Wednesday, July 9, 2008

How not to get published

I can write, I can edit, I can layout text and format text and illustrations into a magazine or government report. These things come naturally to me—even when challenging, I find them enjoyable or at least satisfying on some level.

But I seem to lack a corresponding gene for knowing how to get my stuff published by an outside source. I find the whole submissions process frustrating and excruciating, so most of the time I don’t even bother to attempt it. I have many pieces of writing that have been submitted to only one publication and, after receiving a polite refusal, now sit idly in my file cabinet.

(I have been a newspaper reporter, but that kind of writing wasn’t easy for me. I felt that I was emulating the style of a newspaper reporter—it never seemed like my own voice.)

Otherwise, the only way much of my writing has seen the light of day has been through vanity efforts like this blog and my earlier, paper efforts including “a very small magazine” and “another small magazine.”

Vanity efforts are easy, seductive, but they just don’t feel as legitimate to me as an outside editor/publisher reading over my stuff and accepting it. That filter/conduit is important and missing from too many things on the Web. I shudder to think of a world where everyone thinks he/she is a writer and there are no editors left—no print magazines, no newspapers. [I say this knowing I am part of what is killing print publications. Not just because I am posting to a blog, but because, just now, I looked up “conduit” on thefreedictionary.com rather than getting up and looking it up in the dictionary.]
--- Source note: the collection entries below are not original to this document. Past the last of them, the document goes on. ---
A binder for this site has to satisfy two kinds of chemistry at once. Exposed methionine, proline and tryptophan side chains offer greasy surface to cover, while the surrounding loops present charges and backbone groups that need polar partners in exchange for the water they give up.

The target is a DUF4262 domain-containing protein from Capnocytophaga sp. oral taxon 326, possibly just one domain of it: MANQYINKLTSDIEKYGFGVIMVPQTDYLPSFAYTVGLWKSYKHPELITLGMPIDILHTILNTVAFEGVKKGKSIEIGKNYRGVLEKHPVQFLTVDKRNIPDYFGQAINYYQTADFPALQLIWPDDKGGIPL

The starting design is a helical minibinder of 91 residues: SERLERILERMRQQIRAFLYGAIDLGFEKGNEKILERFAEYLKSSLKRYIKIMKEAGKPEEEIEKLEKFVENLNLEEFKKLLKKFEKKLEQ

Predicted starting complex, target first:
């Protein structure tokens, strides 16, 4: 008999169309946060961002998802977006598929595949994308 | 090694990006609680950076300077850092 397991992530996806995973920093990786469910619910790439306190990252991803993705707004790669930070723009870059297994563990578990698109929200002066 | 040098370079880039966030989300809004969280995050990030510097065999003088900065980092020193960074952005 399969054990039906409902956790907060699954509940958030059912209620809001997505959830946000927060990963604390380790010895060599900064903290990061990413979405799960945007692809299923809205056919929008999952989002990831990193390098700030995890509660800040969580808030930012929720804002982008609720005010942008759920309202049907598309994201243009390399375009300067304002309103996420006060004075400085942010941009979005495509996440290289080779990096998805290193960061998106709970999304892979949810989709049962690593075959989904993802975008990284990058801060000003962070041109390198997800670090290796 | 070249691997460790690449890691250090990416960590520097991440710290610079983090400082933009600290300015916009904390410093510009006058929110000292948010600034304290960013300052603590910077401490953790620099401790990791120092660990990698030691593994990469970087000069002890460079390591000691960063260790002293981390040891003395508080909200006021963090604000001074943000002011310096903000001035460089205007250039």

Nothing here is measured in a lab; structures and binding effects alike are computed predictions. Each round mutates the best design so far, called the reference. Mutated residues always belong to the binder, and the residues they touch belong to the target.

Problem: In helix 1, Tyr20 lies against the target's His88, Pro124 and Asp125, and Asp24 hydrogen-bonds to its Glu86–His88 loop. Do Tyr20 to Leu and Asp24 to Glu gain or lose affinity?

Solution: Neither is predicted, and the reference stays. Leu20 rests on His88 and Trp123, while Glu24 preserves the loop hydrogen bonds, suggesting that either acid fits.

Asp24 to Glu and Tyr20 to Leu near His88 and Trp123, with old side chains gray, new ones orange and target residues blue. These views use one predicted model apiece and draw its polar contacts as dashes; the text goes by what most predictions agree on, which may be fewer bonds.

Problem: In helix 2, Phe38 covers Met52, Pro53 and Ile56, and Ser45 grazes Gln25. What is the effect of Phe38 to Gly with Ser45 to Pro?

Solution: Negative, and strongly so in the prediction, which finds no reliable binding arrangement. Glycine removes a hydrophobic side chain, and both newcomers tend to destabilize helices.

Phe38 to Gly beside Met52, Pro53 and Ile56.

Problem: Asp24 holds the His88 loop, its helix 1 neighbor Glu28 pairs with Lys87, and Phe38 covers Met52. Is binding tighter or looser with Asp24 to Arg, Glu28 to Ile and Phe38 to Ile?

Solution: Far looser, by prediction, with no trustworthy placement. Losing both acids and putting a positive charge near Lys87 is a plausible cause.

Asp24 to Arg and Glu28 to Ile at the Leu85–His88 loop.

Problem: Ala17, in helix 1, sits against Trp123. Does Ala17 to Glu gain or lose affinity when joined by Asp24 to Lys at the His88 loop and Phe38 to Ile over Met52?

I still think print is important—and I would like my writing legitimized by being in print. What writer doesn’t? Therefore, I intend to use this blog partly to help me figure out how to go about the submission process in a more painless and fruitful manner. This is what I’m planning:

• I plan to ask writers how they have gotten their stuff in print and/or how they have made a career out of writing, in a feature tentatively called Making Writing Work.

• I’ll ask publishers and editors what they are looking for in submissions and what kinds of submissions stand out in a feature tentatively called What Editors Want.

I’m also attending a workshop next month on getting published for writers of fiction and poetry. I’ll share what I learn.

Granted, I am mostly doing this for my own benefit, but I’m hoping it will inspire other writers to get their work moving--and to let me know how they deal with the submissions process.